“I canna think what else tae do, Princess, tis right there. I will go get m’sword and I will return, and if ye look, ye will be able tae see me most of the time.”
“I can’t see anything.” A tear rolled down my face. “Don’t leave me here, please. I’ll come with you.”
“Nae, ye canna see in the dark, twill be unsafe. If I go fast, I can get my sword and return before anyone figures out that we are missin’. I will return in just a moment. I need ye tae wait for me, be verra quiet, daena make a sound.”
“How will you find me?”
“I ken where ye are. I will find ye, I promise. I will go right there and come right back — ye wait right here, daena move.” He turned to look back then said, “Promise ye winna move or speak, promise?”
I nodded.
Somehow he saw me. “Good, I will be right back.”
He stood and was gone, slipping away through the night.
I was alone.
It was like sensory overload. My internal processes were loud, echoing, but I couldn’t see at all, nothing — like being in a vacuum, a darkness so encompassing it made me want to scream, sitting alone cross-legged in a forest.
In the dark.
In Scotland.
In a totally different century.
There was a shift beside me, a movement.
I burst into tears.
There was a rustle in the leaves.
I cowered and then whispered, “Who is it?”
Dude climbed into my lap.
I sobbed, folding over so my forehead was on the back of Dude’s head, terribly frightened. I stroked Dude, tears rolling down my cheeks.
He didn’t curl up and get comfortable, he sat like a sentry, on my criss-crossed ankles, facing in the direction Torin had gone. I hoped that meant Dude could see. I hoped Dude would let me know if he saw something go wrong.

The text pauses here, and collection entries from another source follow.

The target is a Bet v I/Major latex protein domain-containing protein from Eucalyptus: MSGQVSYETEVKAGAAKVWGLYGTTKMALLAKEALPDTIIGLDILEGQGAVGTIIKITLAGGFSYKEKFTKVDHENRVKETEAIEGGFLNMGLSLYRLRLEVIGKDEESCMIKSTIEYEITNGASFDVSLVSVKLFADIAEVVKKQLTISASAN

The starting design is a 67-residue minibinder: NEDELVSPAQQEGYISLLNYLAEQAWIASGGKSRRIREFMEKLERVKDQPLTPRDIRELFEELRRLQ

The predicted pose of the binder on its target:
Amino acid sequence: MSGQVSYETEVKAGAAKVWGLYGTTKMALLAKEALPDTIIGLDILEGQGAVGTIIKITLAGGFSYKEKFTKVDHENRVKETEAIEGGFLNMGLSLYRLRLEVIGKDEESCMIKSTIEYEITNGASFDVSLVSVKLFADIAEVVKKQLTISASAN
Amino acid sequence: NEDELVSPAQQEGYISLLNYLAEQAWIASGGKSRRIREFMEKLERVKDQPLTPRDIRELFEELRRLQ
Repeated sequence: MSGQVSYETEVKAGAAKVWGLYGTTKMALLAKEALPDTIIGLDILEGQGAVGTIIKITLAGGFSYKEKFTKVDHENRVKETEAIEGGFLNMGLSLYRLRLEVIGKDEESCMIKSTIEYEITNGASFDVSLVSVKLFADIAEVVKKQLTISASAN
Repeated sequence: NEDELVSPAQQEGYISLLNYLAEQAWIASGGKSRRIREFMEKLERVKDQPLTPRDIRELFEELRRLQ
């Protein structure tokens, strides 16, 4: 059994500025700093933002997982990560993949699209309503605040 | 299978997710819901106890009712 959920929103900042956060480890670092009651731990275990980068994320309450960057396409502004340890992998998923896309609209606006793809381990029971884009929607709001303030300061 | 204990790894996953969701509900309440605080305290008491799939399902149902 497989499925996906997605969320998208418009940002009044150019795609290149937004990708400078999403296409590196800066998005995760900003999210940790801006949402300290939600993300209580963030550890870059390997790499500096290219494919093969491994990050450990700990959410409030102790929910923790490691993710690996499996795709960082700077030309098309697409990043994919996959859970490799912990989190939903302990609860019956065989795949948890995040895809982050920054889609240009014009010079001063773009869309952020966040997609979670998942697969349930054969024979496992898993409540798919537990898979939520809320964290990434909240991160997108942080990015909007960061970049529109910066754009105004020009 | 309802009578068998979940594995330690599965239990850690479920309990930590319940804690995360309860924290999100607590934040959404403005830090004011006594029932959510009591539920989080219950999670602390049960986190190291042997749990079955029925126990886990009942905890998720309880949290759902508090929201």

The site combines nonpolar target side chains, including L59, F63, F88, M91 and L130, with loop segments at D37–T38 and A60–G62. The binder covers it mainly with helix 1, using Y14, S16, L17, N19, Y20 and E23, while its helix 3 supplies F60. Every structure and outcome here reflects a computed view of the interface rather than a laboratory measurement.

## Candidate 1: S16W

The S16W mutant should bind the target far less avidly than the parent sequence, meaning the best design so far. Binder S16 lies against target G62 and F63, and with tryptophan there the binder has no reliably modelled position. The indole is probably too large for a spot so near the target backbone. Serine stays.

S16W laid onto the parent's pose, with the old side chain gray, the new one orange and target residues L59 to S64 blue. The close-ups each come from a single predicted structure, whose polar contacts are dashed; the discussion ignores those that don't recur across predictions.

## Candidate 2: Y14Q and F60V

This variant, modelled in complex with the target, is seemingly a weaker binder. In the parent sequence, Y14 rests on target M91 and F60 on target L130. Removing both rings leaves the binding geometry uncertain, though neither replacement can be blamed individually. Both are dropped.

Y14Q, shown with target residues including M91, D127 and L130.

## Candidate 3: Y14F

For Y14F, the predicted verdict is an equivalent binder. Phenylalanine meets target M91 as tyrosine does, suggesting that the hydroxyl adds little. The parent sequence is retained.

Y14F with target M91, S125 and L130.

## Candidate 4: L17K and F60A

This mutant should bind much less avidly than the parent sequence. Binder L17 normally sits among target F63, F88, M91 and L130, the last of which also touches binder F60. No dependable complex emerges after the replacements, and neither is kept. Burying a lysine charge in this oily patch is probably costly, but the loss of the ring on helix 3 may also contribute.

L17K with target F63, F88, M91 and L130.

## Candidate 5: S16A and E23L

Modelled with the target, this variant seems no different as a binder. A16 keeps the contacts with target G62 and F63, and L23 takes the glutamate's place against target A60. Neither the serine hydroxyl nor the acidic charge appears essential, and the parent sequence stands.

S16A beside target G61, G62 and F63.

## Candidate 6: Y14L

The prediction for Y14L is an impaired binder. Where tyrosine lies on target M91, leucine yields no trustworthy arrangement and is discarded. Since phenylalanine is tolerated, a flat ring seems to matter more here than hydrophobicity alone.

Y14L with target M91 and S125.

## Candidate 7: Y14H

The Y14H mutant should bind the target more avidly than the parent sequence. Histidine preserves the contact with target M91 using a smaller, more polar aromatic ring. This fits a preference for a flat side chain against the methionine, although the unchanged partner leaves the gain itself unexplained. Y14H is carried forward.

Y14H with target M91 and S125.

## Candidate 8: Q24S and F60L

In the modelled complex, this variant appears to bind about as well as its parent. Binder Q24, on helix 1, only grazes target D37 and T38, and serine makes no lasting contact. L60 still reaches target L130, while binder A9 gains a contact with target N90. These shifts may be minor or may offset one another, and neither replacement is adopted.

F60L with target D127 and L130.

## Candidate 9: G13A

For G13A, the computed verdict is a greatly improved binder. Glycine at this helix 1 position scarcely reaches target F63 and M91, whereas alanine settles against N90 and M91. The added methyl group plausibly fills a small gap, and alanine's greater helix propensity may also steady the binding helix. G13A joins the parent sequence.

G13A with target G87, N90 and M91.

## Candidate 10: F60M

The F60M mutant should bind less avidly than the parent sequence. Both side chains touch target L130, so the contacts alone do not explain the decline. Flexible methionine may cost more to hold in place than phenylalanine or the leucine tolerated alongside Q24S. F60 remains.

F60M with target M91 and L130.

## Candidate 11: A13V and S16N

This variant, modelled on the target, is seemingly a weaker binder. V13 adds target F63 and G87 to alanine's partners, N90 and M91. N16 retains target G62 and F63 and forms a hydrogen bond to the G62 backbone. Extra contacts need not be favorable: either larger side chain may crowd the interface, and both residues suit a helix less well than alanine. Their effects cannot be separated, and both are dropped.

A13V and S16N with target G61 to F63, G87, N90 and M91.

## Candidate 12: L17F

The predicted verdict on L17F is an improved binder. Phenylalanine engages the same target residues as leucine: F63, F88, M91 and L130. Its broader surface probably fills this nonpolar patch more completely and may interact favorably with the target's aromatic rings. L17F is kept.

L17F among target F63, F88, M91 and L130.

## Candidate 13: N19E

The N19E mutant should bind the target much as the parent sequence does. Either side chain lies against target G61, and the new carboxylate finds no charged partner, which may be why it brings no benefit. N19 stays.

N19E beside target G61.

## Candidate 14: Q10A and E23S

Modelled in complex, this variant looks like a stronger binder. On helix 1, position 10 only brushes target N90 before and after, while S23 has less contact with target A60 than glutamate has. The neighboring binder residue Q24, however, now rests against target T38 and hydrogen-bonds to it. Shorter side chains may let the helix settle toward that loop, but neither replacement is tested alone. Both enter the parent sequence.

What if something happened to Torin?
If he died, I’d die too. I was probably already dead, just acting out the motions of escape. There was no way we were going to survive this. Torin had promised to protect me and minutes later, here I was — alone in the woods.
Then it came: faint, far off — yelling.
My heart dropped like a stone.
Oh God. He’d been seen.
I crouched lower, peering into the darkness.
Should I stay? Run? Go to him?
Every choice seemed like the wrong one, so I froze.
Then I heard steel — the sound of metal clashing against metal, ringing sharp and terrible. I’d heard it once before on my own lawn, but this was worse: a melee through the trees, that I couldn’t see, and Torin, the only person I knew in this world, was in the middle of it.
Men were shouting. Boots thudding. The wet, grunting sounds of bodies colliding. My protector was fighting for both our lives.